Quanto alla seconda, la Corte ne ha puntualmente confutato la fondatezza. Infatti, nello spiegare perchè ha ritenuto che il primo giudice sia andato “ultra petita”, ha ricostruito le violazioni della procedura denunziate con il ricorso introduttivo (pag. 5 della sentenza), rilevando che i vizi denunziati attenevano alla procedura ex art. 4, comma 3, e non anche alla comunicazione conclusiva della procedura di cui al comma 9.

La Corte ha poi puntualizzato che non può convenirsi con la difesa della ricorrente laddove afferma che avendo essa dedotto in ricorso “che alla lettera di licenziamento non era stata allegata la esplicita indicazione delle modalità di attuazione dei criteri di scelta dei lavoratori da licenziare” aveva inteso riferirsi alla violazione di cui all’art. 4, comma 9. Ciò perchè il comma 9, dell’art. 4 non prevede affatto l’obbligo di allegare i criteri alla lettera di licenziamento, ma impone al datore di inviare tale allegazione all’Ufficio regionale del lavoro e alle organizzazioni sindacali.

Inoltre il Tribunale non ha dichiarato illegittimo il licenziamento in conseguenza della violazione dell’obbligo (inesistente) di tale allegazione alla lettera di recesso, bensì per non aver dimostrato che la signora fosse stata inserita nell’elenco dei lavoratori collocati in mobilità e perciò per un ipotetico vizio della procedura ancora diverso da quello che la ricorrente assume di aver tempestivamente denunziato.

Deve convenirsi quindi con la Corte d’Appello sul fatto che il ricorso indica alcune violazioni della procedura ex art. 4 e che il Tribunale ha dichiarato nullo il licenziamento per violazioni diverse. Il vizio di ultrapetizione effettivamente sussiste. Con il secondo motivo si denunzia un “vizio di motivazione su di un punto decisivo della controversia”. Il motivo è inammissibile perchè l’art. 360 c.p.c., n. 5, ammette questo tipo di censura solo quando il vizio di motivazione concerna la sussistenza di un “fatto” controverso e decisivo. Nel ricorso per cassazione tale fatto deve essere specificato e deve essere spiegato perchè è controverso e perchè è decisivo. Nel caso in esame la censura sulla motivazione non risponde a questi requisiti. Si esprime un dissenso sulle argomentazioni della Corte, senza precisare qual è il fatto oggetto della censura, nè tanto meno spiegare perchè sarebbe controverso e decisivo.

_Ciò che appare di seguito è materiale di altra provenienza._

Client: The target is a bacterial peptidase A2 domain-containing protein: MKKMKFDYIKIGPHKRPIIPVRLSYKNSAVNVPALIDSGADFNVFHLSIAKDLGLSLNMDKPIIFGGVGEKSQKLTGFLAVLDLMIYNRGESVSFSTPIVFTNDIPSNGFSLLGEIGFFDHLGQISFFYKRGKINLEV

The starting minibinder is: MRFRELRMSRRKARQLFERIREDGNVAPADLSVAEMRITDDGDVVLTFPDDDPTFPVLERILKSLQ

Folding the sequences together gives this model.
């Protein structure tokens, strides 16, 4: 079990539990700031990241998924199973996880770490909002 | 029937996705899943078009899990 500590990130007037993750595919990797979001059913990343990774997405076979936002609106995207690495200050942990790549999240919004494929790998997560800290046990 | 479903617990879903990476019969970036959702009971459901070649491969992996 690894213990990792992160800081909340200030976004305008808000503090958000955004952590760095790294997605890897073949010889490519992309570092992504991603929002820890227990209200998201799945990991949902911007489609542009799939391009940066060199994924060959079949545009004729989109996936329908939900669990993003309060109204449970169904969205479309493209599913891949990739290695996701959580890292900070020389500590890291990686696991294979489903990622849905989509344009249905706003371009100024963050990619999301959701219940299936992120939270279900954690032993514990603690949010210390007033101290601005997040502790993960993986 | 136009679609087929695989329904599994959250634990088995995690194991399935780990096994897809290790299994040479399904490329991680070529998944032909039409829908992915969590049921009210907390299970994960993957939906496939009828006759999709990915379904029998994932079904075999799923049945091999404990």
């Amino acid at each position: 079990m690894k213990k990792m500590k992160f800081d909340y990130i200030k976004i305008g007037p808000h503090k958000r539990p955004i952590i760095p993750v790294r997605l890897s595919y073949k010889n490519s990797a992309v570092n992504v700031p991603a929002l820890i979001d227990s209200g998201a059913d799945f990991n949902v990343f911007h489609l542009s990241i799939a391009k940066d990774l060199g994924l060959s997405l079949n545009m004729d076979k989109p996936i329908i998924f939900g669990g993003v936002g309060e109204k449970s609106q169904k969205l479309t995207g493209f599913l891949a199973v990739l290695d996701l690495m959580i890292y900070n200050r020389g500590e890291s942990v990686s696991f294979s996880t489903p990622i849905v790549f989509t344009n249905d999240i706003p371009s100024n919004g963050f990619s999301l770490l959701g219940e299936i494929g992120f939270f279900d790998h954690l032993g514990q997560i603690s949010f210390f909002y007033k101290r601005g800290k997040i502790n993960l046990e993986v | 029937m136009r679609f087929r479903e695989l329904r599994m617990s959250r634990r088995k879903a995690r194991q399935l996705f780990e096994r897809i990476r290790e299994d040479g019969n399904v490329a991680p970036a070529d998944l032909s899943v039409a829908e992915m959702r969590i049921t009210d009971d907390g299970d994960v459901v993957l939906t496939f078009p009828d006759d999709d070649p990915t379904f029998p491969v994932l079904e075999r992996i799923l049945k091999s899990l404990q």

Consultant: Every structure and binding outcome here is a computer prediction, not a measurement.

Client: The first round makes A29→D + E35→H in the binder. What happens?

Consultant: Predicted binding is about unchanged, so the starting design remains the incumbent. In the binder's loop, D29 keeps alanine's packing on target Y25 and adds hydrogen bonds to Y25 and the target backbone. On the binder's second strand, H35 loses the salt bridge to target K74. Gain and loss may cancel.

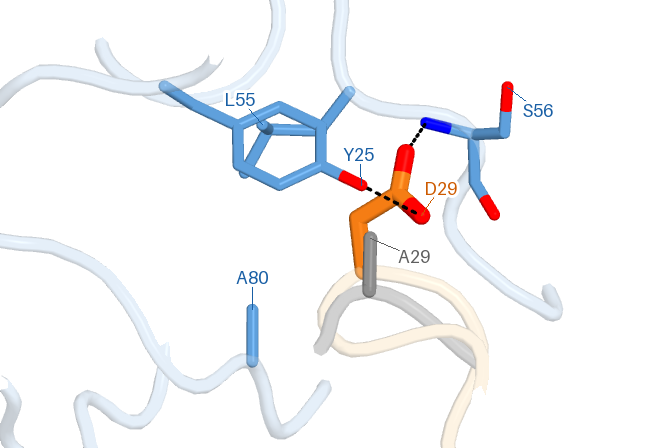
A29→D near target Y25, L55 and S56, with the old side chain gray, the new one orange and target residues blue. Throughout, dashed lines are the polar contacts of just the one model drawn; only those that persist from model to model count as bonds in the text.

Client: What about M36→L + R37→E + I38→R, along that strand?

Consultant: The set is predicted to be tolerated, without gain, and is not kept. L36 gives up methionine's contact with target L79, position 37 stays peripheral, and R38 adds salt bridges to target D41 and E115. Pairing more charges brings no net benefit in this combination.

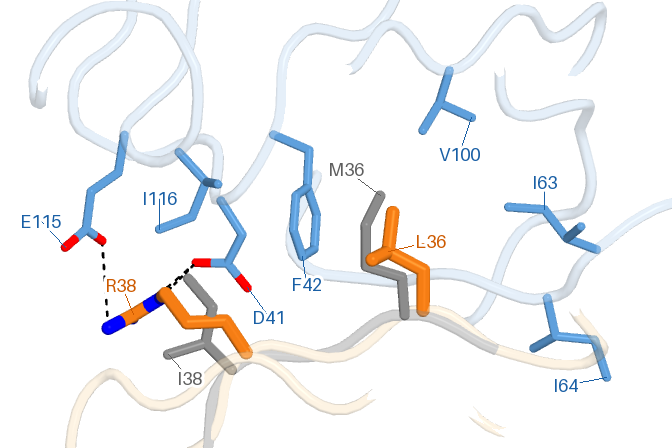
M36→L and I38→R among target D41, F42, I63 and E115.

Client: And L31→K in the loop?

Il ricorso, pertanto, deve essere rigettato. Le spese devono essere poste a carico della parte che perde la causa.

P.Q.M.

La Corte rigetta il ricorso e condanna la ricorrente alla rifusione, in favore della controparte, delle spese del giudizio di legittimità, che liquida in Euro 30,00, nonchè Euro 2.000,00 per onorari, oltre I.V.A., C.P.A. e spese generali.

Così deciso in Roma, nella Camera di consiglio, il 25 novembre 2010.